Se pensarmos os dias atuais percebemos que a realidade contradiz os dizeres do velho filosofo. Em nosso sistema capitalista a moral se tornou materialista, e seu fundamento esta na busca de lucro e no acumulo de capital. Nossos principais valores como a competição, o individualismo e o consumismo geram um sentimento de total egoísmo, o que obviamente só agrava mais ainda a desigualdade entre os seres humanos. A ética schopenhauriana nos serve principalmente para pensarmos a relação com o outro. Se grande parte de nossos problemas vem do fato de termos nos tornado tão diferentes a compaixão surge como alternativa para tentarmos perceber o que nos faz iguais e nos uni. As teses de Schopenhauer são compostas por conceitos e idéias de filosofias antiguíssimas dos primórdios da humanidade como o cristianismo primitivo, o hinduismo e o budismo. Todas elas repletas de sabedoria milenar que de uma forma ou de outra sempre valem para as reflexões.

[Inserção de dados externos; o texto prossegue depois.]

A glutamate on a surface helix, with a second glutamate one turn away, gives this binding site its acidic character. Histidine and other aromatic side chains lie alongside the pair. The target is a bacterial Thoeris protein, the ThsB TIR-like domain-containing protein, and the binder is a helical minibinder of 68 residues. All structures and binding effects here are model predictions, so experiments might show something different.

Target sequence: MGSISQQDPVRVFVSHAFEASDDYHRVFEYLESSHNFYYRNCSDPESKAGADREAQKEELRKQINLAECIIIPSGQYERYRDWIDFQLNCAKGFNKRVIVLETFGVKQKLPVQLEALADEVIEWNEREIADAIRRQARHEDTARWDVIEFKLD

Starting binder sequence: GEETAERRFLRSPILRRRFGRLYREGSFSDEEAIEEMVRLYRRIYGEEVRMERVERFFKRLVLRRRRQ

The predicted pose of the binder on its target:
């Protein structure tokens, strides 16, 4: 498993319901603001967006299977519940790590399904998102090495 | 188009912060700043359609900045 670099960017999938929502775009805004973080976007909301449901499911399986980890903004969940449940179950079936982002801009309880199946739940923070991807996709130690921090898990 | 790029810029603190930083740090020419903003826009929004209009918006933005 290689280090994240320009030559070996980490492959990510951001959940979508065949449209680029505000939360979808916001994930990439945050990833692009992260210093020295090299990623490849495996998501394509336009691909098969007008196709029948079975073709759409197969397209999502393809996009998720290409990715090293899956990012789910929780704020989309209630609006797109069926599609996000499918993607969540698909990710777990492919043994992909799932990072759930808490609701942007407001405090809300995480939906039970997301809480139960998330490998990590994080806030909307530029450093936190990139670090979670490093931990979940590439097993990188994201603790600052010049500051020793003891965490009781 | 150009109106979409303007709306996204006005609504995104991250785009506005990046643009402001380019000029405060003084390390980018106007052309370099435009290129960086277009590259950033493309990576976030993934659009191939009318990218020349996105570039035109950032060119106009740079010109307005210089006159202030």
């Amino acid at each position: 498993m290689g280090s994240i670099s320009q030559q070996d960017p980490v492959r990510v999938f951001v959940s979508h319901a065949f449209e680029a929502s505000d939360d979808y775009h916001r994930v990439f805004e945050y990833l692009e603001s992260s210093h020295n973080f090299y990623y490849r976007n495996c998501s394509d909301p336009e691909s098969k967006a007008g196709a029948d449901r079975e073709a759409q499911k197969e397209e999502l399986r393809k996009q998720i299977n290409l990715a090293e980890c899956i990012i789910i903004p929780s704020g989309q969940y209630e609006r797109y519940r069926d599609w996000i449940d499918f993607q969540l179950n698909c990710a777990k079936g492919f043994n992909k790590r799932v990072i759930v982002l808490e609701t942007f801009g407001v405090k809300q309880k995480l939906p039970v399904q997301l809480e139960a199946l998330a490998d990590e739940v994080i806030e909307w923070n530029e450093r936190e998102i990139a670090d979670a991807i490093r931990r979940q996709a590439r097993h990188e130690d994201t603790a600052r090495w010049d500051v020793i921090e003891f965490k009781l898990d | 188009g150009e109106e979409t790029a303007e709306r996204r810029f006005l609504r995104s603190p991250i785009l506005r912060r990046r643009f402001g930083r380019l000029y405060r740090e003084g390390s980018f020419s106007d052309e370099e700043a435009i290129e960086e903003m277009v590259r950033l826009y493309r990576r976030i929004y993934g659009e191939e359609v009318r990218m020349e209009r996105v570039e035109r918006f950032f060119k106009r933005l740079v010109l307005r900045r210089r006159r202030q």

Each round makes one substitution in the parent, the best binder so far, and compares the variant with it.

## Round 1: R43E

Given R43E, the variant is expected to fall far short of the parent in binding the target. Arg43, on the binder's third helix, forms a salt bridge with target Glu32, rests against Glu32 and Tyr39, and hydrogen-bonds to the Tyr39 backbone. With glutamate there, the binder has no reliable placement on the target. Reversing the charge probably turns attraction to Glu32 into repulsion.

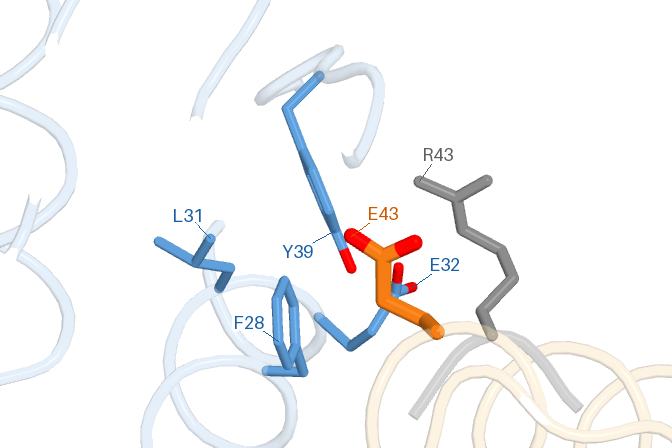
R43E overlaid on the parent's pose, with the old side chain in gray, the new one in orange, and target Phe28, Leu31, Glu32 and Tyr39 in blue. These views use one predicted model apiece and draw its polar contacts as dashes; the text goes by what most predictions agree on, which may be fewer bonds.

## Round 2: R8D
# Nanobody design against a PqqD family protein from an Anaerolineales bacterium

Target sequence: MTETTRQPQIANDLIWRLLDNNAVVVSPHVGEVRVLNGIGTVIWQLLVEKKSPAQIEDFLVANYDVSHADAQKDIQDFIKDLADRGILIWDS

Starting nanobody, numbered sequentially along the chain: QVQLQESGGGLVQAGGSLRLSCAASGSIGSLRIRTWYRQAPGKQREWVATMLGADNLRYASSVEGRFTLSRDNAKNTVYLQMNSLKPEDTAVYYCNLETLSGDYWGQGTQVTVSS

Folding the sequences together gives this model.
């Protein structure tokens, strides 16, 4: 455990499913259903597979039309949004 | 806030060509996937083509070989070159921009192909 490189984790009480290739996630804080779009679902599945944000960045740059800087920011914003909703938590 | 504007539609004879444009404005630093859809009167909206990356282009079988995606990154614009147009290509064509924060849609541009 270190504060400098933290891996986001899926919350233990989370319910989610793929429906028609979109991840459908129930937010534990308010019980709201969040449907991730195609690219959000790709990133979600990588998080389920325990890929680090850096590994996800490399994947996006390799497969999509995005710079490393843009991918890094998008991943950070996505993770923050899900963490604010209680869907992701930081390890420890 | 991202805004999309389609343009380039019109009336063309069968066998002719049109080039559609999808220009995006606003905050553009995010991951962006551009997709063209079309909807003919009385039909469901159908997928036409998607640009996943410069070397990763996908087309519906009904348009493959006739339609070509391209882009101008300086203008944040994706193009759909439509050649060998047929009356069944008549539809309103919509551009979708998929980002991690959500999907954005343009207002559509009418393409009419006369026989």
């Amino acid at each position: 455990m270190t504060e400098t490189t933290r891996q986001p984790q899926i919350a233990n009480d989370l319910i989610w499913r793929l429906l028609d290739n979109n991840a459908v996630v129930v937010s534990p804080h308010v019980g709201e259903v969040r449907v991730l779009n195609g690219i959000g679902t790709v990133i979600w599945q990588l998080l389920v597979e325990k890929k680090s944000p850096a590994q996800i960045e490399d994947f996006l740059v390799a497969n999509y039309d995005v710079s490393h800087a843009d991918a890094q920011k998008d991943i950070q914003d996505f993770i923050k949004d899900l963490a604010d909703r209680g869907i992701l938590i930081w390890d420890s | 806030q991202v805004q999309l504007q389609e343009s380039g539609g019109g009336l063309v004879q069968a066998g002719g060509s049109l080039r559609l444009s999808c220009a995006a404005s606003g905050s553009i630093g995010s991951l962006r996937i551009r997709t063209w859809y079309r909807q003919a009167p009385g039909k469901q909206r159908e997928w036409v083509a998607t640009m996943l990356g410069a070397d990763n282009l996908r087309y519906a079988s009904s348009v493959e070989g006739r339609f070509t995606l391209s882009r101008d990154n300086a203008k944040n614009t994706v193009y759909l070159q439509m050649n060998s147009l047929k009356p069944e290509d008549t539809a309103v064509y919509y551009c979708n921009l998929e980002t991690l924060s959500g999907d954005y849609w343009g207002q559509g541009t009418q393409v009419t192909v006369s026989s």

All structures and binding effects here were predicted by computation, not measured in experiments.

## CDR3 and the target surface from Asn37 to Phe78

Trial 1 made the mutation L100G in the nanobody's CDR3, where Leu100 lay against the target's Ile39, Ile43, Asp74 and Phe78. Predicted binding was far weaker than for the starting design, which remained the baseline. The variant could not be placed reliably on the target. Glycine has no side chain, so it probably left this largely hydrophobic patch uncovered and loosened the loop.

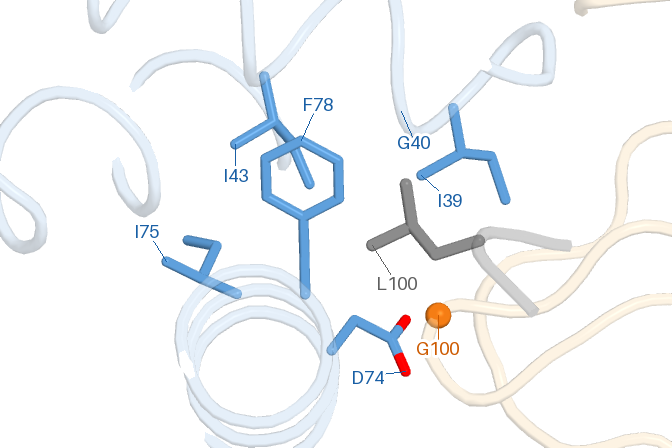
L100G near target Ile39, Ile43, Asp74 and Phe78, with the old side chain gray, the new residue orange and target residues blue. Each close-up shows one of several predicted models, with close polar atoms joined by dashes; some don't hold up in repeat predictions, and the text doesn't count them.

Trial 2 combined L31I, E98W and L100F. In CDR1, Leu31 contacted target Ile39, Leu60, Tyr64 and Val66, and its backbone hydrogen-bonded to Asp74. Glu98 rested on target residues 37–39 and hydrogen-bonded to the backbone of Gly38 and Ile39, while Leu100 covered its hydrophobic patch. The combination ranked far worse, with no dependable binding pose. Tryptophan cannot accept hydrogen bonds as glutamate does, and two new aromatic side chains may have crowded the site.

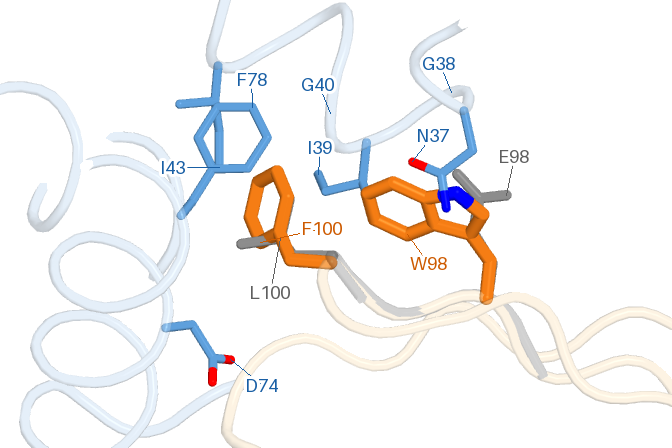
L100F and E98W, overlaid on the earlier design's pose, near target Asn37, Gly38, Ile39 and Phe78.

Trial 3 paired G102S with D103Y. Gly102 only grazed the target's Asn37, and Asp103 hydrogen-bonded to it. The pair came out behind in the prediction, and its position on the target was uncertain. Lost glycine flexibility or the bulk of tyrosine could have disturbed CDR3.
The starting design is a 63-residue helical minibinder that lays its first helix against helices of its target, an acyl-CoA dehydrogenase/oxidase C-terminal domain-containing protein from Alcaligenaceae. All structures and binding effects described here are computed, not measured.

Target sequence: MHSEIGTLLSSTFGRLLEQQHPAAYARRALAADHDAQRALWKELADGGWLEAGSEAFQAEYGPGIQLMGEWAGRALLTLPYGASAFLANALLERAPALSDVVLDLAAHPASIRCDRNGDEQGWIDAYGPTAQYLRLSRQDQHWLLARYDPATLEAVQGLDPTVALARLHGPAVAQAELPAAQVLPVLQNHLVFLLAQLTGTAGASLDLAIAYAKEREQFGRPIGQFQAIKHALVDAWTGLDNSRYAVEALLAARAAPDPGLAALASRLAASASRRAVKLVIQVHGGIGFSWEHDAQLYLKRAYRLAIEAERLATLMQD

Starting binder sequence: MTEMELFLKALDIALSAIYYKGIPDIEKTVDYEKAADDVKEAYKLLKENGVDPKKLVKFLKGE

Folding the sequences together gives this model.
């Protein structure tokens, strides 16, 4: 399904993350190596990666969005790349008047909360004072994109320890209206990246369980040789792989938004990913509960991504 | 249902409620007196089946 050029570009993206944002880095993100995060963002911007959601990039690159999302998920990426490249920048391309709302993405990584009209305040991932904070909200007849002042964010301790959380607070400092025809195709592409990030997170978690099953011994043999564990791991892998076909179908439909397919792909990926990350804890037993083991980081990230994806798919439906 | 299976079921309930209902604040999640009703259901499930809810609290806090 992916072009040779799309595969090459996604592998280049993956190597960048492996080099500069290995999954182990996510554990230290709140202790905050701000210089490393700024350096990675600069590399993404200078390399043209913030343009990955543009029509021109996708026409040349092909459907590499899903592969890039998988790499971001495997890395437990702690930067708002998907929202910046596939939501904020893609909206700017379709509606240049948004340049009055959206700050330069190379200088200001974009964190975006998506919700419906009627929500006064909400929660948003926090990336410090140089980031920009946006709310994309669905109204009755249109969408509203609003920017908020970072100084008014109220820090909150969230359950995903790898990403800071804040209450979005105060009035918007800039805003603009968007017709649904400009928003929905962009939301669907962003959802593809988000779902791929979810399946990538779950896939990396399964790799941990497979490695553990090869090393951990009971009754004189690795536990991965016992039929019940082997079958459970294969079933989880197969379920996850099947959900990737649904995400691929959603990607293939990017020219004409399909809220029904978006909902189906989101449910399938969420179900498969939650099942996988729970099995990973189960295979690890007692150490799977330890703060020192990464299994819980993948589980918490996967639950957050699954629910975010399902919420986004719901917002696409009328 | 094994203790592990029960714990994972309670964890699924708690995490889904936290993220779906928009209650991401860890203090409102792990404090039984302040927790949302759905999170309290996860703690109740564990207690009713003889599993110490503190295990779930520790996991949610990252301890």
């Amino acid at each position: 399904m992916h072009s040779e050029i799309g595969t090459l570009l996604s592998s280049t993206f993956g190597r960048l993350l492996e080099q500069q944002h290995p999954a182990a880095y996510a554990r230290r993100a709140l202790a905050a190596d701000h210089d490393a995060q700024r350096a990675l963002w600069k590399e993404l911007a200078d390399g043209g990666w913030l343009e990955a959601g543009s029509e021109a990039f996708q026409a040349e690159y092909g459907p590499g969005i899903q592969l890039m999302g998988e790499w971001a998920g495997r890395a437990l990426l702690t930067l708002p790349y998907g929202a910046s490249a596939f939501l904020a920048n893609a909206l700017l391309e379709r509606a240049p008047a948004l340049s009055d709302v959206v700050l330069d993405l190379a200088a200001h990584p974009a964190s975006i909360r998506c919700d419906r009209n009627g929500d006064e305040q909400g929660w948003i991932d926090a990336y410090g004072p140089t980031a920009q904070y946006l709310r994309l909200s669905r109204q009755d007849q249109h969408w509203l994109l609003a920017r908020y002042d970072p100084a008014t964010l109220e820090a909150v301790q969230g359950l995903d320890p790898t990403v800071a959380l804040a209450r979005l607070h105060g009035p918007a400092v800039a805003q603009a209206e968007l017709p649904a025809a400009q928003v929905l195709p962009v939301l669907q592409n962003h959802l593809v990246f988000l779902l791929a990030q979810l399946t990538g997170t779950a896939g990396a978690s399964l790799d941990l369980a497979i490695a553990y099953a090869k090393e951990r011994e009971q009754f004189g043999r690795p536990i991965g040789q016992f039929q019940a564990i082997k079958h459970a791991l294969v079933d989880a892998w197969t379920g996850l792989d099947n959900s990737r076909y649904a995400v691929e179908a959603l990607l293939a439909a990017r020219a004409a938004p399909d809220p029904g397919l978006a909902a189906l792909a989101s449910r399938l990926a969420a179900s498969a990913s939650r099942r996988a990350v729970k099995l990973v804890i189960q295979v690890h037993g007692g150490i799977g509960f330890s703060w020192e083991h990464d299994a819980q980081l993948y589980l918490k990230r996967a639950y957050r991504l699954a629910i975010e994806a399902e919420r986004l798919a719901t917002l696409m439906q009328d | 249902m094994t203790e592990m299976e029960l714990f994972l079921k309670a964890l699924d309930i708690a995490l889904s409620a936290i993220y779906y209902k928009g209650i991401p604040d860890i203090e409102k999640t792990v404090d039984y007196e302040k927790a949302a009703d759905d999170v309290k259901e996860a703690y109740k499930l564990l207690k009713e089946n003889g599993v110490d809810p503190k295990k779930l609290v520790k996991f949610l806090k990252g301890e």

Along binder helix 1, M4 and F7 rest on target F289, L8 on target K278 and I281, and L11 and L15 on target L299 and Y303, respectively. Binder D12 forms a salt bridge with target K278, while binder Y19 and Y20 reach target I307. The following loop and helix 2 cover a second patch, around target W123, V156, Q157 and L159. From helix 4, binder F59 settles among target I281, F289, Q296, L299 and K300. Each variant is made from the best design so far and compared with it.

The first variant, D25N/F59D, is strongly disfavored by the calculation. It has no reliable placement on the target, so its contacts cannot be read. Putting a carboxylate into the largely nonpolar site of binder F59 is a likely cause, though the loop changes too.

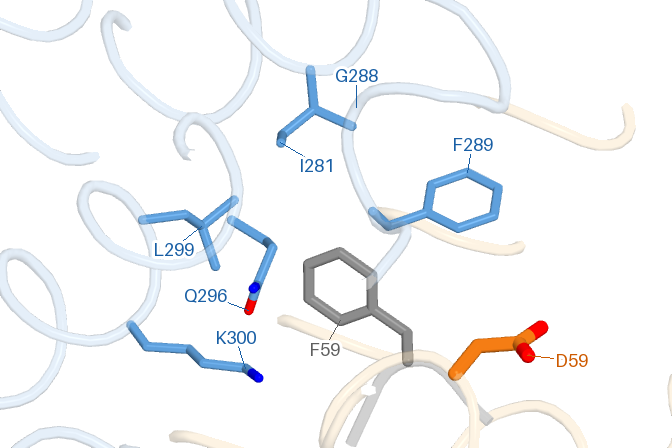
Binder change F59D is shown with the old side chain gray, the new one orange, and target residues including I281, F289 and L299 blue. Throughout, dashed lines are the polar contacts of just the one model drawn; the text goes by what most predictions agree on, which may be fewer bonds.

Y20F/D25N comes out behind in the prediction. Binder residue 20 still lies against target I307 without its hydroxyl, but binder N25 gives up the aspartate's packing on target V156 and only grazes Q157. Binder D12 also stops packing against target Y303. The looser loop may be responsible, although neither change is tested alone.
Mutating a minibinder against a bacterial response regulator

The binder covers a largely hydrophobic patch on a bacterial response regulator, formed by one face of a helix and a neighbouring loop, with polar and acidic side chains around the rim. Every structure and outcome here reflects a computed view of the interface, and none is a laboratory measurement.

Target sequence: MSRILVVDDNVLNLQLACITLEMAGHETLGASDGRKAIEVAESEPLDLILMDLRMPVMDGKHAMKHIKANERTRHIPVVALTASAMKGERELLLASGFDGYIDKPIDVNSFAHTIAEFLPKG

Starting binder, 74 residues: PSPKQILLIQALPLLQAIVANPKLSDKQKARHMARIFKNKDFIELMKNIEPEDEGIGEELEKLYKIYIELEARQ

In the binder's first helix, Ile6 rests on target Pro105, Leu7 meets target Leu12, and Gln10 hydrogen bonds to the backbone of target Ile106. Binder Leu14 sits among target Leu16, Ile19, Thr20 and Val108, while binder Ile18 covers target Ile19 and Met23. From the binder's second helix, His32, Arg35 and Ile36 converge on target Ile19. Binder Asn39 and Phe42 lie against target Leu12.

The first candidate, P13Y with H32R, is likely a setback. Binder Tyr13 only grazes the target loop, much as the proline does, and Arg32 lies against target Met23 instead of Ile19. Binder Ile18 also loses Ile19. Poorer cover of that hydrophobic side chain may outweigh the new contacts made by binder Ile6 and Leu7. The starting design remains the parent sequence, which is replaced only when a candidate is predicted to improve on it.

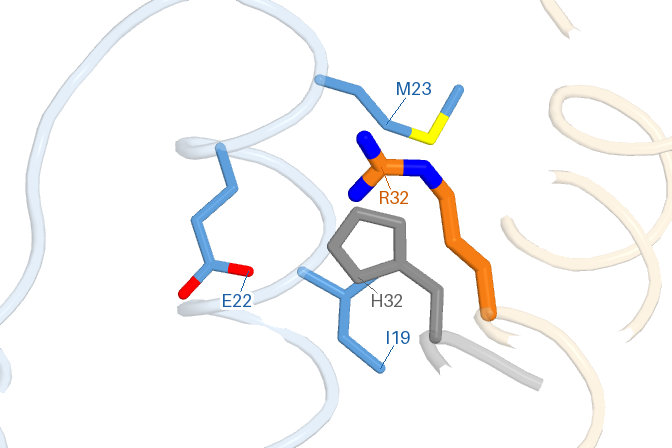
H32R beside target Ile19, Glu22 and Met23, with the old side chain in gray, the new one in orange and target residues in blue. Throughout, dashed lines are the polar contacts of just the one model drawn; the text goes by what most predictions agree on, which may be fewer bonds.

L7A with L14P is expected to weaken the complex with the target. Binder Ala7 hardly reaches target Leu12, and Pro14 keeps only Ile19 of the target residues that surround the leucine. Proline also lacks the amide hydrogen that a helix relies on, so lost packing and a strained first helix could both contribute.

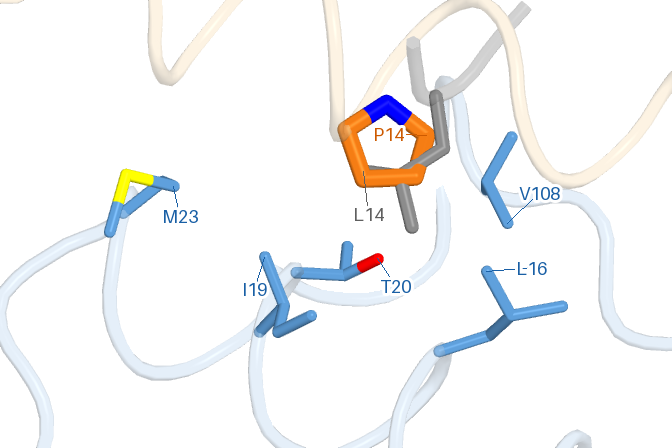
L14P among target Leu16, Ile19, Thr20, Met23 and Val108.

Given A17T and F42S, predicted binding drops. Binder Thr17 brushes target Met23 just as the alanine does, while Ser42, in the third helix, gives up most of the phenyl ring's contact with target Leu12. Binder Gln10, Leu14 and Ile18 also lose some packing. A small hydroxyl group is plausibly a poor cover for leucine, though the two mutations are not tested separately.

“...A multiplicidade e a separabilidade pertencem somente ao mero fenômeno, e é uma e mesma essência que se apresenta em todos os viventes. Assim, a apreensão que suprime a diferença entre o eu e o não-eu não é a errônea, mas sim a que lhe é oposta. Encontramos esta última indicada pelos hindus pelo nome de ‘Maja’, quer dizer, ilusão, engano, fantasma. Aquele primeiro aspecto é o que encontramos como sendo aquilo que está no fundamento do fenômeno da compaixão e mesmo como a expressão real dele. Seria portanto a base metafísica da ética e consistiria no fato de que um indivíduo se reconhece a si próprio, a sua essência verdadeira, imediatamente no outro”. (Schopenhauer, Sobre o fundamento da moral).